INTERVIEW:HE MAY BE one of the State’s most eminent barristers, but John Rogers also has another life, one that’s far away from horse hair wigs and legal briefs. It involves crop rotation, combine harvesters and yields per tonne.

The senior counsel and former attorney general runs a farm in Slane, Co Meath. His 200 year-old farmhouse at Crewbane overlooks the Boyne Valley and the burial tomb at Knowth. If that isn’t enough, Newgrange is down the road.

“This area of the Boyne Valley is really a fabulous place to live,” he says. “It’s a lovely spot.”

And it’s from this lovely spot that he has started another enterprise. Next week he will launch Newgrange Gold, a range of premium rapeseed and camelina oils for culinary purposes.

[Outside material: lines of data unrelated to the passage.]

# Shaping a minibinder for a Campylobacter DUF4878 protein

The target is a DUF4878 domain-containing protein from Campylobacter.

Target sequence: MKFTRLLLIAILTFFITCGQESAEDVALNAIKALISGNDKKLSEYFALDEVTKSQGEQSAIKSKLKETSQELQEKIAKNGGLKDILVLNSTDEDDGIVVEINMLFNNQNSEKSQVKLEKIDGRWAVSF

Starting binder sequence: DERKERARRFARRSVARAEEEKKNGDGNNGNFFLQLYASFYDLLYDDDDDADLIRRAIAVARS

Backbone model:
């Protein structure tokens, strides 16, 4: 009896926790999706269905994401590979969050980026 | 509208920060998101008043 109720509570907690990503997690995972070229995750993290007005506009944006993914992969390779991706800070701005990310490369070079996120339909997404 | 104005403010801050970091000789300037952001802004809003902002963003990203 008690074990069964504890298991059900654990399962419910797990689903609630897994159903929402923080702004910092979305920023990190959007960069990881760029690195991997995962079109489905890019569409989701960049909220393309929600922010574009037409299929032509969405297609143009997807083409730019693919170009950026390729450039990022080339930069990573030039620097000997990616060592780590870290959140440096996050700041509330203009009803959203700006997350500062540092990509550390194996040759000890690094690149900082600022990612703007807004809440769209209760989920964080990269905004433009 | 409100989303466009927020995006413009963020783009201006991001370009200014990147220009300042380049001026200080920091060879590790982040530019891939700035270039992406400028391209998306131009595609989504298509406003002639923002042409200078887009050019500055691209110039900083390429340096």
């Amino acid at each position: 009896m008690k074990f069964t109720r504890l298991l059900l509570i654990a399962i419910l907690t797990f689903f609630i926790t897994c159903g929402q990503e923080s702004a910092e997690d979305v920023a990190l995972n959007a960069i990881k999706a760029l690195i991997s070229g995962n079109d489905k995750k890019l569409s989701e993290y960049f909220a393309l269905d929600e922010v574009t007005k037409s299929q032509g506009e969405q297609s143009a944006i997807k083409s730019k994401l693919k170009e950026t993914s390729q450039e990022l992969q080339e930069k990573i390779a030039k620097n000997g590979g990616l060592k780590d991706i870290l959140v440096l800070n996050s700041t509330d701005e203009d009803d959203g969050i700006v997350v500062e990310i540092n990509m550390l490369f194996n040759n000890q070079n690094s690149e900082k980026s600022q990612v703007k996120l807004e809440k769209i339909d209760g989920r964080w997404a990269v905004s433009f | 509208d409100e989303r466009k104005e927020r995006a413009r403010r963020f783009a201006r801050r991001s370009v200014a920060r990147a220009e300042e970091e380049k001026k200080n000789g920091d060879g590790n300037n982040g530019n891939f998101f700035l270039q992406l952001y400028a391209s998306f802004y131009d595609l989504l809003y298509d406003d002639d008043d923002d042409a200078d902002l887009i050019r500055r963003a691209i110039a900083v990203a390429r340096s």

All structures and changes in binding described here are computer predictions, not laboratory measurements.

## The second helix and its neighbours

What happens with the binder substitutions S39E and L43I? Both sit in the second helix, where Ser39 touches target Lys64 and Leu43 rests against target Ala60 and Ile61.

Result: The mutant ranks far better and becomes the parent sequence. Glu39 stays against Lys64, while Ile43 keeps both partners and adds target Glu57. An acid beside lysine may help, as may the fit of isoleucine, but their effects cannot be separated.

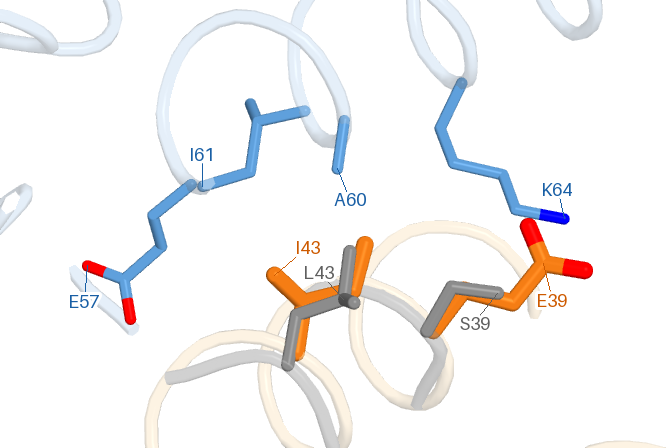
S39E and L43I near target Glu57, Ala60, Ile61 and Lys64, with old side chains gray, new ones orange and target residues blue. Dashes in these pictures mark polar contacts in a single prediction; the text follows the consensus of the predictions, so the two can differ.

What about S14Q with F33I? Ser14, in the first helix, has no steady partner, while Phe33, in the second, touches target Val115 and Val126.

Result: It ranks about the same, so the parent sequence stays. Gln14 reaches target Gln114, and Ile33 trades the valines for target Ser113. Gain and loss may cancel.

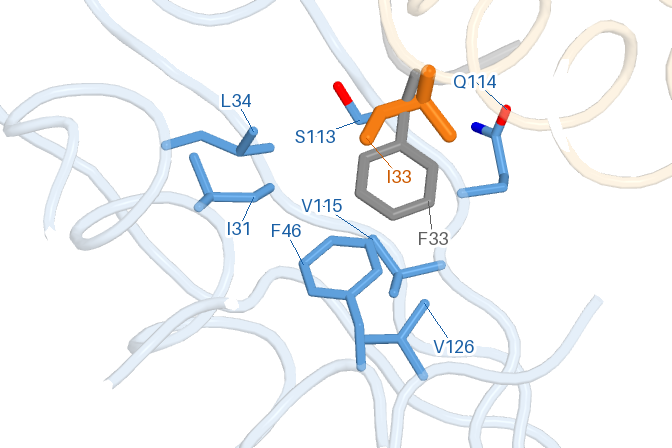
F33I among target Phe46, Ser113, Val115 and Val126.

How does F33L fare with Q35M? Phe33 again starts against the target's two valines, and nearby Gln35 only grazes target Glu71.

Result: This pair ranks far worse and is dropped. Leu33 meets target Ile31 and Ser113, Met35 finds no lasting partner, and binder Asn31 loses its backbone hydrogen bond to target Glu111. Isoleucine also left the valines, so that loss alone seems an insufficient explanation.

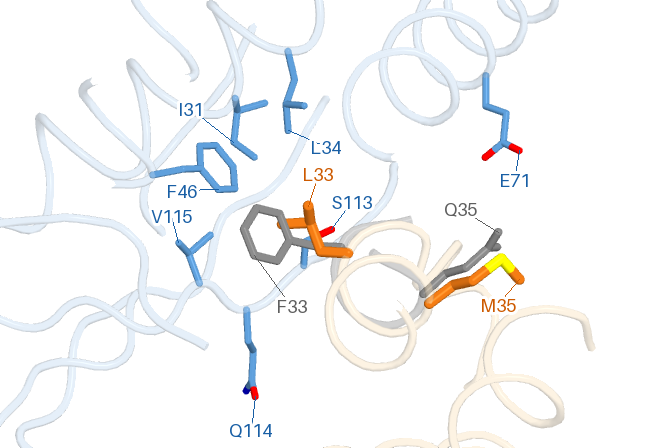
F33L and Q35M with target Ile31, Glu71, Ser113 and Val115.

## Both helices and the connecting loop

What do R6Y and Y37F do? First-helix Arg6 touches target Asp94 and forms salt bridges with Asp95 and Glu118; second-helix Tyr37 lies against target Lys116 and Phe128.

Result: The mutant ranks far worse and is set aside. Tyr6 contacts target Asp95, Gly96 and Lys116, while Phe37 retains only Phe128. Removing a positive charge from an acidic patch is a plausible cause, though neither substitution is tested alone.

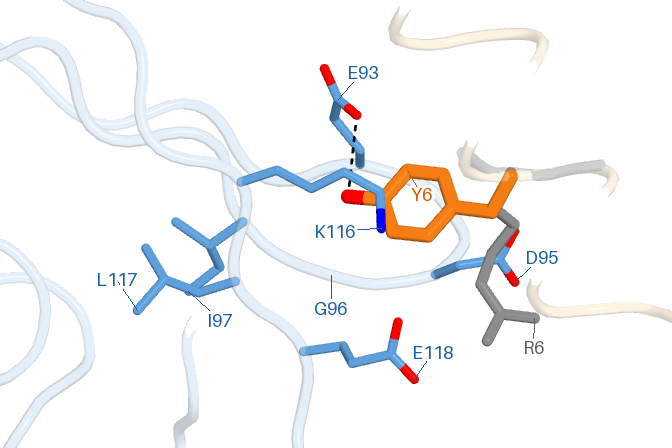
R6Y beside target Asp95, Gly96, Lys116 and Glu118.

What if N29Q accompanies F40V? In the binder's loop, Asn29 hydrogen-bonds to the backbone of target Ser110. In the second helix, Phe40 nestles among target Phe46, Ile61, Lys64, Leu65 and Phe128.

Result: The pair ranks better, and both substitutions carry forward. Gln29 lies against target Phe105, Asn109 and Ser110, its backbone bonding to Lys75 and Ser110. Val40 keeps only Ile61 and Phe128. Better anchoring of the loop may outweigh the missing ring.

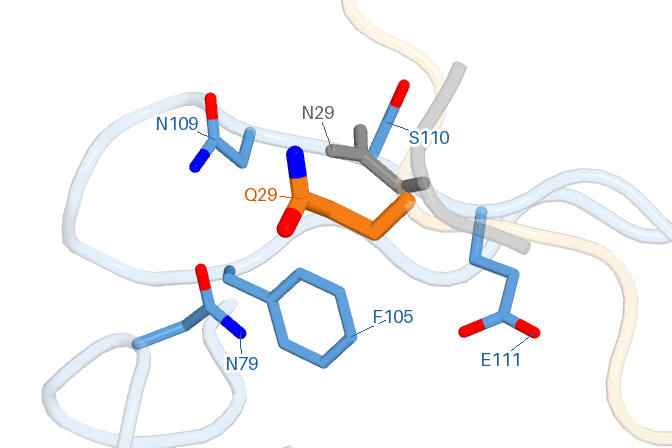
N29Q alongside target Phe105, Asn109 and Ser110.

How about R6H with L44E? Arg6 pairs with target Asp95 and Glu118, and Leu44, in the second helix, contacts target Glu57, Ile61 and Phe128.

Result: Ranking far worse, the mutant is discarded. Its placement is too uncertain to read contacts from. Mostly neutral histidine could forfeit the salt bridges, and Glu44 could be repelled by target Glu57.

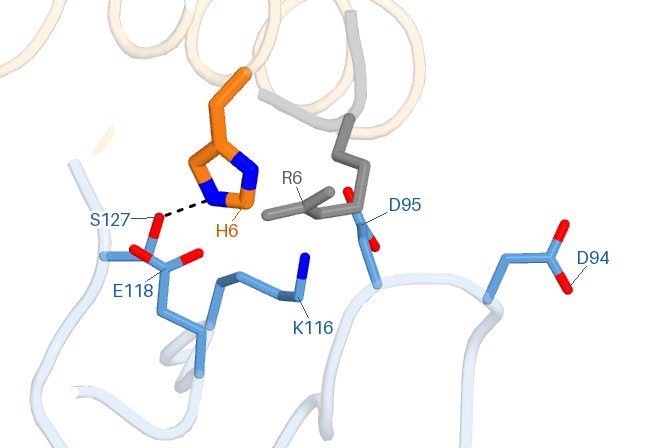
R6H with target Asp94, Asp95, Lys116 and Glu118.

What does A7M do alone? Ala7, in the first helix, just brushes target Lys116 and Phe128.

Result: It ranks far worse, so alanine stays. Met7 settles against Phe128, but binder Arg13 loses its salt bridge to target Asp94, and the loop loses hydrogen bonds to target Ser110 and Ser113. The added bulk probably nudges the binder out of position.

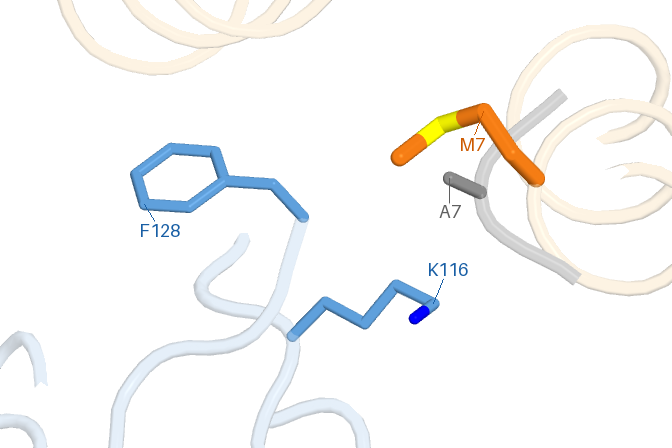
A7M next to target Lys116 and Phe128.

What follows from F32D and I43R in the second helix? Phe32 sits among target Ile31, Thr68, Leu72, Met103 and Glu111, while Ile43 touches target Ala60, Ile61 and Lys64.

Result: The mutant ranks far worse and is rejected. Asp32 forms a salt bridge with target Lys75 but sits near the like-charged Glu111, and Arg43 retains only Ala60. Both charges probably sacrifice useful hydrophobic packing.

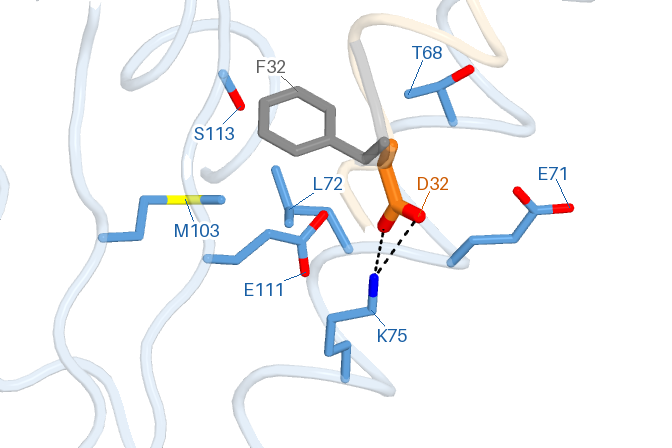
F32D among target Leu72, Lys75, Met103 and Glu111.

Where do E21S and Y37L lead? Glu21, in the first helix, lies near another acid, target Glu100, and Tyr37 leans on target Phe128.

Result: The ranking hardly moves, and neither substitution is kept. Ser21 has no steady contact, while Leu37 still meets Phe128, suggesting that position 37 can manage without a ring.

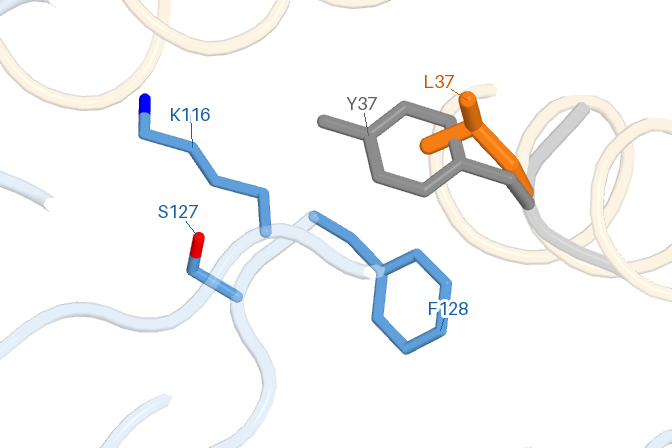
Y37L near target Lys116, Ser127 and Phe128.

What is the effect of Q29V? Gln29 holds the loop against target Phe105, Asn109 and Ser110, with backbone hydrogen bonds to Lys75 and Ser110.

It all started about 20 years ago when the barrister bought the farm in an effort to leave the city behind after his working day.

“It was an experiment to try to look at a different way of living,” he recalls. Up to then, he had been immersed in work. He was called to the bar in 1973 and was described by colleagues as one of the hardest-working barristers in the Law Library. He became a senior counsel in 1984 just as he was appointed attorney general by the Fine Gael-Labour coalition. He was still only 34.

Although he was born in Dún Laoghaire, his father was from Meath and he spent a lot of his childhood in Navan and knew the territory when he bought the farm. Rogers started his agricultural experiment with cattle.

“I had a suckler herd for 12 or 14 years but I couldn’t make it work,” he says. “Some years I would do all right but other years it didn’t work at all.” He decided to plant grain and things went much better.

A few years ago, the barrister began planting rapeseed. As he watched trailer loads of the bright yellow crop leaving his farmyard he began to wonder if there was something he could do with it.

Rapeseed oil, which can be used in the same way as olive oil, is high in Omega 3, 6 and 9. So Rogers decided to try producing his own culinary oil. The cold-pressed oil was fruity and flavoursome. He had found his niche.

This year he hopes his entire rape crop will be pressed into oil. As well as plain rapeseed oil, he has produced a rapeseed oil with garden herbs and one with chilli garlic.

He has also branched into camelina oil, a lighter-tasting nutty oil suitable for dressings and marinades. “It has about two and a half to three times the level of Omega 3 as rapeseed oil which makes it very special,” he says.

The products are stocked in shops such as Donnybrook Fair and Morton’s of Ranelagh as well as a sprinkling of supermarkets around the country but Rogers is also exercising his powers of persuasion to gain a foothold with the multiples. “I’m optimistic about it,” he says.

This all sounds like a lot of work, so when does he fit in the day job at the Four Courts? “First of all, I have a lot of help, really great help. And secondly, this is my other life. I don’t go to the cinema. I don’t have a television,” he says.

“This is like another lung for me. The legal practice is extremely demanding and it’s great to have a way of getting completely away from it because you do need breaks for yourself . . . I’m consumed by this.”

Not surprisingly, he doesn’t see much of the farm during the working week. The barrister has been involved in a roll-call of famous cases and tribunals, most recently representing Independent TD Thomas Pringle who challenged the ratification of the European Stability Mechanism (ESM) treaty.

“I would have no time for the farm during the week, absolutely no time,” he says. “That’s why I couldn’t do any of this without serious help, and with people who know what they are doing.” His son Jack, an agricultural science graduate, is involved in the farm but he too caught the legal bug and is a junior counsel. Local man Ian Downey has worked on the farm for years “and he’s fabulous,” he says.

Despite his love of the land, Rogers has no plans to cast off his black gown and wear the wellies full-time.

“No, honestly I don’t. I think I would get lonely. I’ve been doing very interesting work and that’s what I intend to stay doing.”

His enterprise may be small but Rogers believes this is the path people should take. “We have to begin looking at small ways of making enterprise. It’s one thing to rely on the big conglomerate food producers but there’s really high quality Irish food that can be made in a small way and which can be on the shelves of every supermarket,” he says. “And that’s the plan for us.”

Newgrange oils cost from €3.45 for 250ml.